The Press Complaints Commission Code has been amended in the light of the Clive Goodman phone-tapping scandal and the growth of ‘user-generated-content”.

The Editors’ Code of Practice Committee has ruled that the preamble of the code ahouls now state that user-generated and non-edited material should be excluded from the code’s remit in online publications.

Secondly, Clause 10 – privacy – has been changed in the wake of the Goodman case and concerns raised by the Information Commissioner.

It now states: ‘The press must not seek to obtain or publish material acquired by using hidden cameras or clandestine listening devices; or by intercepting private or mobile telephone calls, messages or emails; or by the unauthorized removal of documents, or photographs’and the additional words ‘or by accessing digitally-held private information without consent.”

It also prohibitss: ‘Engaging in misrepresentation or subterfuge’with the additional words ‘including by agents or intermediaries”.

Code Committee chairman Les Hinton, Executive Chairman of News International, said: “These revisions reinforce the powerful protection the Code already provides.

“First, we wanted to ensure that the preamble and public interest exceptions – which set out to balance the rights of the individual and the public’s right to know – are both instantly recognised as essential, and indivisible, elements of the document itself by anyone using the Code, be they a journalist, reader, lawyer or a judge.

“Second, it was vital that the Code’s approach to online and printed versions of newspapers was fully synchronised.
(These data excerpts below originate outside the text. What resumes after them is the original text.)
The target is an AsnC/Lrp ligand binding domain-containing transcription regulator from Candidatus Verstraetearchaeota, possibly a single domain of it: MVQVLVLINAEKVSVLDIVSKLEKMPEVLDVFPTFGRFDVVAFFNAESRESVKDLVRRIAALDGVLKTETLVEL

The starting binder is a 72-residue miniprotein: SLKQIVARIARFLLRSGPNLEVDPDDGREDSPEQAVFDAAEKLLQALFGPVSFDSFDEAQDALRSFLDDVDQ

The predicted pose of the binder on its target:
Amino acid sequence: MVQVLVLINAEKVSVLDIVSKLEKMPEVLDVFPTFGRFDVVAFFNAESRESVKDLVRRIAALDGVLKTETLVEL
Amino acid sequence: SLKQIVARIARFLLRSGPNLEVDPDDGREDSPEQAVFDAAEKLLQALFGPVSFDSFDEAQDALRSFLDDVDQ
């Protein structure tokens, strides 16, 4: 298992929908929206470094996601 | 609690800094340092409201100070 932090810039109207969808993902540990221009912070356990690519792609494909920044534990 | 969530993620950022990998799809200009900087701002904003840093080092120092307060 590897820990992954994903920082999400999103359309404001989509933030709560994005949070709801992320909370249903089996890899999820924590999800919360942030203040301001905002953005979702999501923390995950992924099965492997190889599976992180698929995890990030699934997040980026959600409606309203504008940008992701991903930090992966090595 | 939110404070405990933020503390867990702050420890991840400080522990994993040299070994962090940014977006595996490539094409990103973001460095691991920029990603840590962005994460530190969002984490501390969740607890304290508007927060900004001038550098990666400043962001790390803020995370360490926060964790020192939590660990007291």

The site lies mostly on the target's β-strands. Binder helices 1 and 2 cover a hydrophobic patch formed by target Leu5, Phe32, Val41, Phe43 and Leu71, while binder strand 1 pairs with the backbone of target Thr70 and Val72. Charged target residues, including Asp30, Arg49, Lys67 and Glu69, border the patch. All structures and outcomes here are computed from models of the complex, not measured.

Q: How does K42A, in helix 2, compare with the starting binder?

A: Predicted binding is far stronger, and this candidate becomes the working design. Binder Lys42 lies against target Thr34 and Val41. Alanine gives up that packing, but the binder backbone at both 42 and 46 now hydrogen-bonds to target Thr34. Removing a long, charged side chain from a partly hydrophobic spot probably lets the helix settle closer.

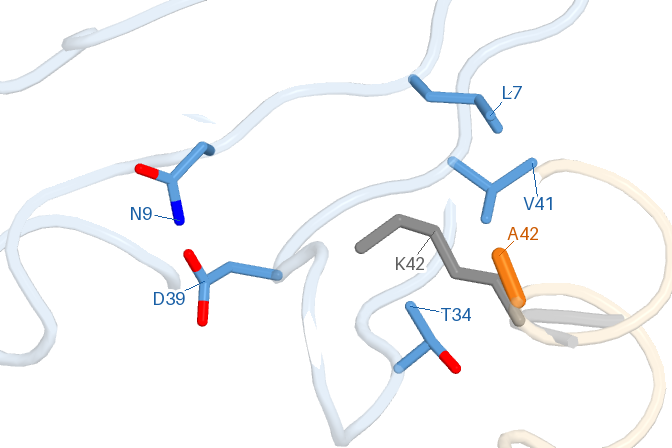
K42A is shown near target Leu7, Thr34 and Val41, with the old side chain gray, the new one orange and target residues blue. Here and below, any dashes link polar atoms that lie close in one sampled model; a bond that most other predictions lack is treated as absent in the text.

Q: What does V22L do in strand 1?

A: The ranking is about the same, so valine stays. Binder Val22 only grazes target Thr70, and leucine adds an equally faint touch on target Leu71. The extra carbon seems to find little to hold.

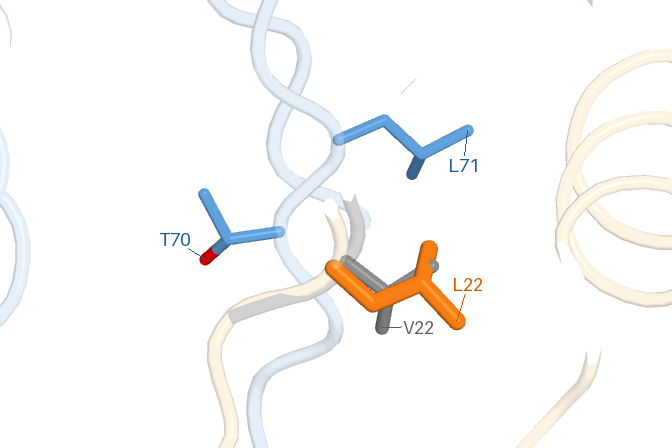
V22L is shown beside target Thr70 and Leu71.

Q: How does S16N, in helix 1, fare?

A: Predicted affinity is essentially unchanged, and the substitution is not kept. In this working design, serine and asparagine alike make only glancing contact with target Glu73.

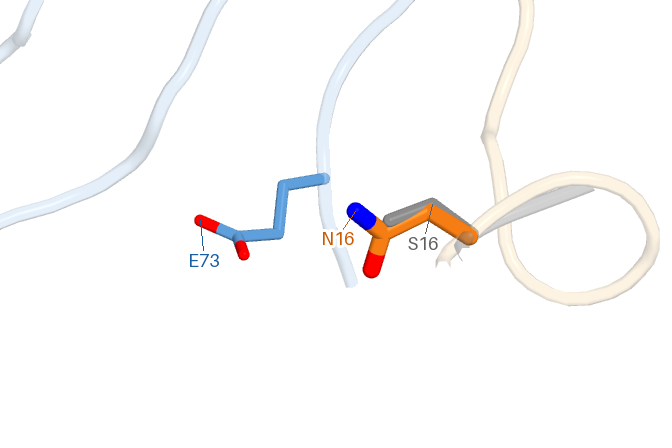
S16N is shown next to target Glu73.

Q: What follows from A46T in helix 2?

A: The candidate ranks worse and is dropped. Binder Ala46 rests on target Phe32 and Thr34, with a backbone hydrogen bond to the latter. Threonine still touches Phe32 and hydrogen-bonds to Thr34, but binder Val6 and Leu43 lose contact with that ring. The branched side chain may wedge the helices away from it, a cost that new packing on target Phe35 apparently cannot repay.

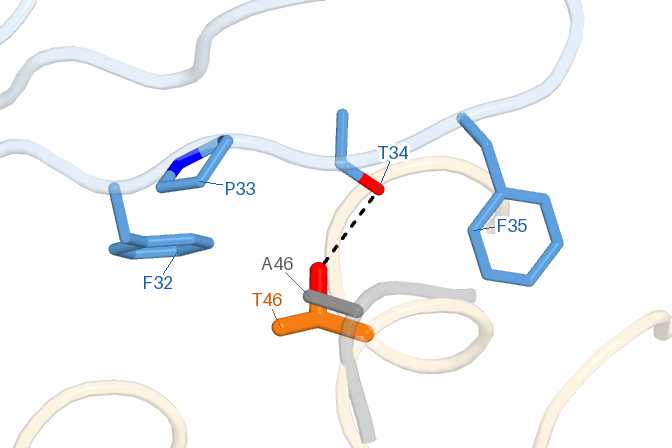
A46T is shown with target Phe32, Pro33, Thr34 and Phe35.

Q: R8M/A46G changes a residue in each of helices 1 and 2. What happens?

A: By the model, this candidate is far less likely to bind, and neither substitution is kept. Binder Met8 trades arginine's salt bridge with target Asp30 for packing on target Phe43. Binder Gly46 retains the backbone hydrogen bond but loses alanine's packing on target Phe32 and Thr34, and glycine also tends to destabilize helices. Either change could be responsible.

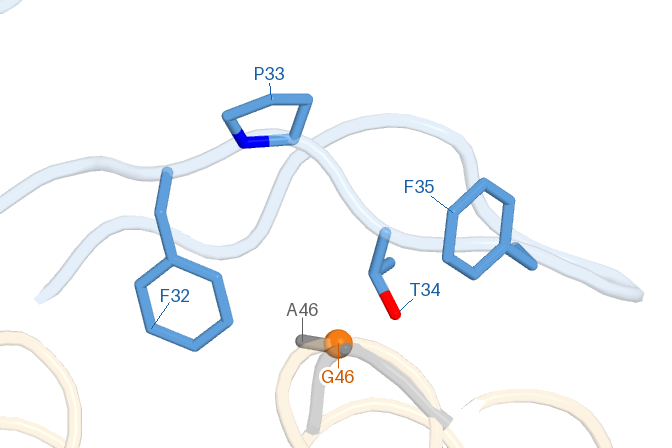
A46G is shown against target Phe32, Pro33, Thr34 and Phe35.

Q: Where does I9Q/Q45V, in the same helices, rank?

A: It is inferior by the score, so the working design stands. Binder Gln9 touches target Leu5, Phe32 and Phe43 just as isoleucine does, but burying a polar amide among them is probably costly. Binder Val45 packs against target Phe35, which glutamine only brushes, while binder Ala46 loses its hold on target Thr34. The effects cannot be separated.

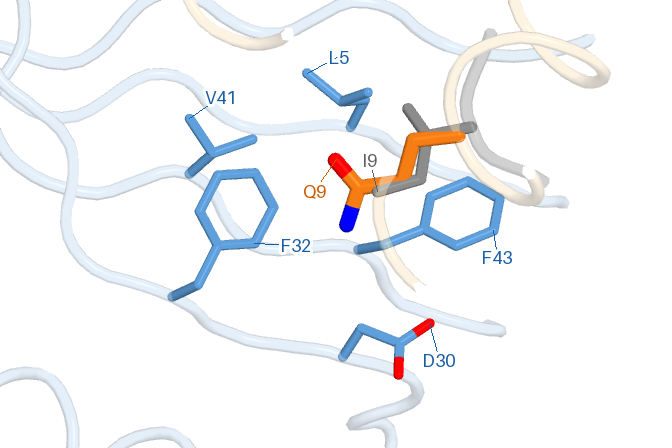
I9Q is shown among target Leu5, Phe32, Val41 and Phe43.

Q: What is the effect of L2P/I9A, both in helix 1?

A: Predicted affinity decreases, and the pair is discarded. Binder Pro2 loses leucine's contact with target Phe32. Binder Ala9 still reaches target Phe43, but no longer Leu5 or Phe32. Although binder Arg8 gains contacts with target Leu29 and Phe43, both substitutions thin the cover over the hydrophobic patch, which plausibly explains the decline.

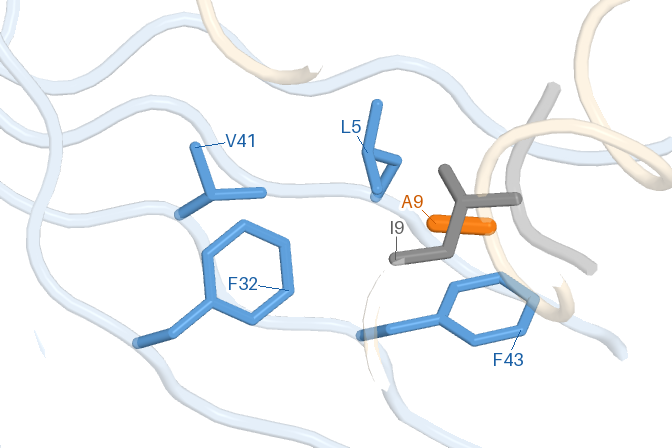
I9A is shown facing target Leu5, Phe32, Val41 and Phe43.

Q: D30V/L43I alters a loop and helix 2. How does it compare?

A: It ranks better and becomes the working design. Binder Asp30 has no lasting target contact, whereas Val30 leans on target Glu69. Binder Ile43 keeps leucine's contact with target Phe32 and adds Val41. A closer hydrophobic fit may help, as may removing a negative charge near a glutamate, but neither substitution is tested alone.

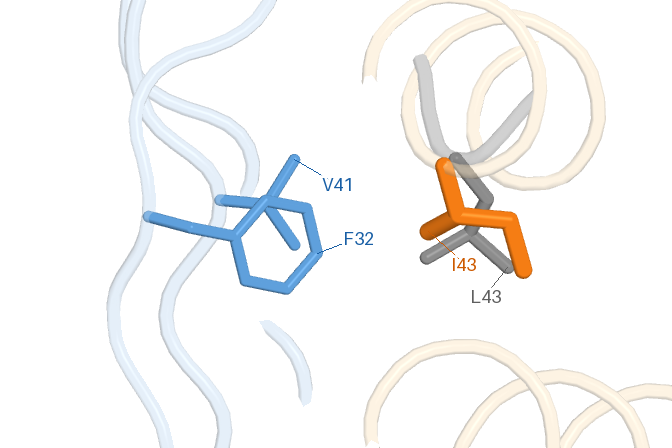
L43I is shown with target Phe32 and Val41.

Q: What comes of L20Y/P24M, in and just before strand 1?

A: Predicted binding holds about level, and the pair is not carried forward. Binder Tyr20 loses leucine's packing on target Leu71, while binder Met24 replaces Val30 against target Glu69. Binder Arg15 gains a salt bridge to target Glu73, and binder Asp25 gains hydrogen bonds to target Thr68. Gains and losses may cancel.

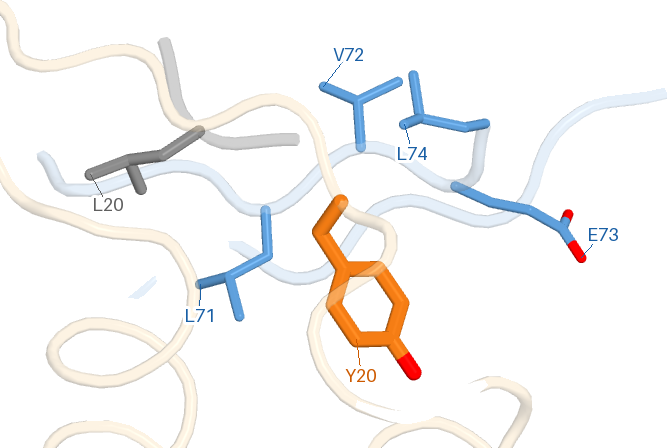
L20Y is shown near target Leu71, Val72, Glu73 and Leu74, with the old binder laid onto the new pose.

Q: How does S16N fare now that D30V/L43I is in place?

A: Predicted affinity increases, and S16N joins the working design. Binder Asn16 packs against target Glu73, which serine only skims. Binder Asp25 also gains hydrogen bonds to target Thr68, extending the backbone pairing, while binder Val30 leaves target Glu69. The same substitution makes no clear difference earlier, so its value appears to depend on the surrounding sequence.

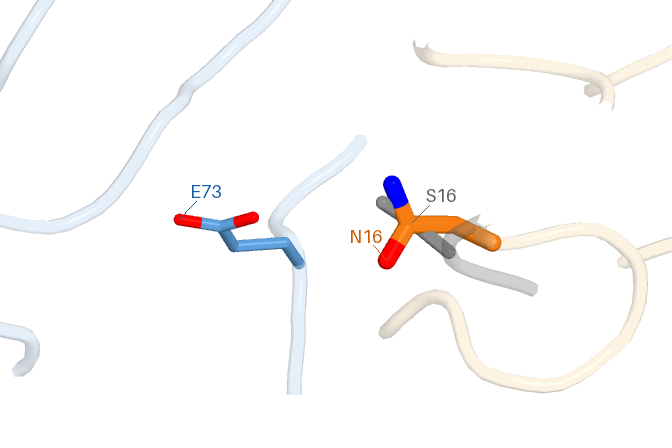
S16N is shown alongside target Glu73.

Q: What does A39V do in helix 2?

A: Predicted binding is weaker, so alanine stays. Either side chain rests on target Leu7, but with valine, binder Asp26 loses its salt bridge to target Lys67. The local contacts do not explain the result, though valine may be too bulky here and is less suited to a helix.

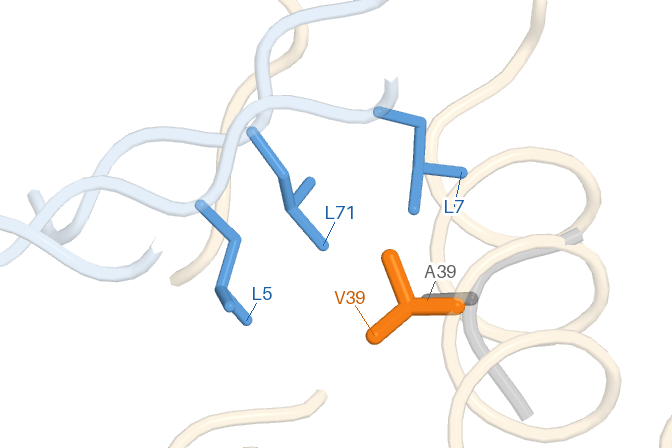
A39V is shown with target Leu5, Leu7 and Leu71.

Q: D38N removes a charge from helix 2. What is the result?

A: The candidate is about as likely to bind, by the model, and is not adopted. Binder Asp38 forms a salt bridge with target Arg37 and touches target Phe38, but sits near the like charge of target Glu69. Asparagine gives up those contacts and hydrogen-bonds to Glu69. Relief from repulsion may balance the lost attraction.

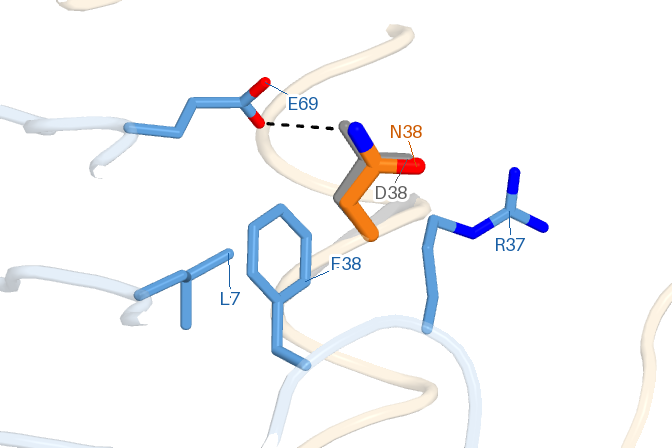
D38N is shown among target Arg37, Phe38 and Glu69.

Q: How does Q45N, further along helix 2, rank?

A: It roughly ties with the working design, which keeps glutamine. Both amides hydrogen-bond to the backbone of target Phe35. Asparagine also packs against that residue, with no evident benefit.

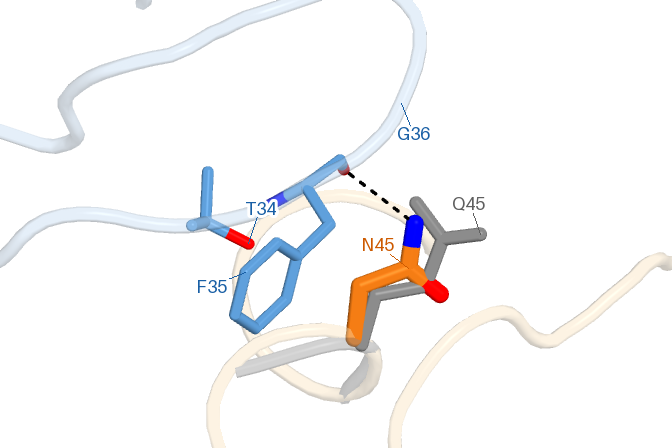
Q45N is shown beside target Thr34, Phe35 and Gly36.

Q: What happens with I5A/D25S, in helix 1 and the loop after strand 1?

The online guidance note’s definition of editorial material as that which might reasonably be expected to be edited applies equally well to printed versions. It means, for example, that while readers’ Letters to the Editor continue to be covered by the Code, advertising and marketing material continue not to be.”

“Finally, in Clause 10, we felt that, under the spirit of the Code, as removal of documents or photographs without consent is already unacceptable, then hacking into computers to obtain such material must also be. Similarly, the use of third parties to gain information that would otherwise be protected by the Code would also amount to a breach. In both cases, it would be better, for the avoidance of doubt, to state this specifically.”

“The Code is stronger and more effective because of it.”

The Editors’ Code Committee writes, reviews and revises the Editors’ Code of Practice which underpins the work of the PCC.

Its members are: chairman Leslie Hinton, News International; Neil Benson, Trinity Mirror Regional Newspapers; Adrian Faber, Express and Star, Wolverhampton; Mike Gilson, The Scotsman; Douglas Melloy, Rotherham and South Yorkshire Advertiser; Ian Murray, Southern Evening Echo; Lindsay Nicholson, The National Magazine Company; Jonathan Grun, Press Association; David Pollington, The Sunday Post; Alan Rusbridger, The Guardian: Neil Wallis, News of the World; Harriet Wilson, Conde-Nast magazines; John Witherow, Sunday Times, and Peter Wright, The Mail on Sunday.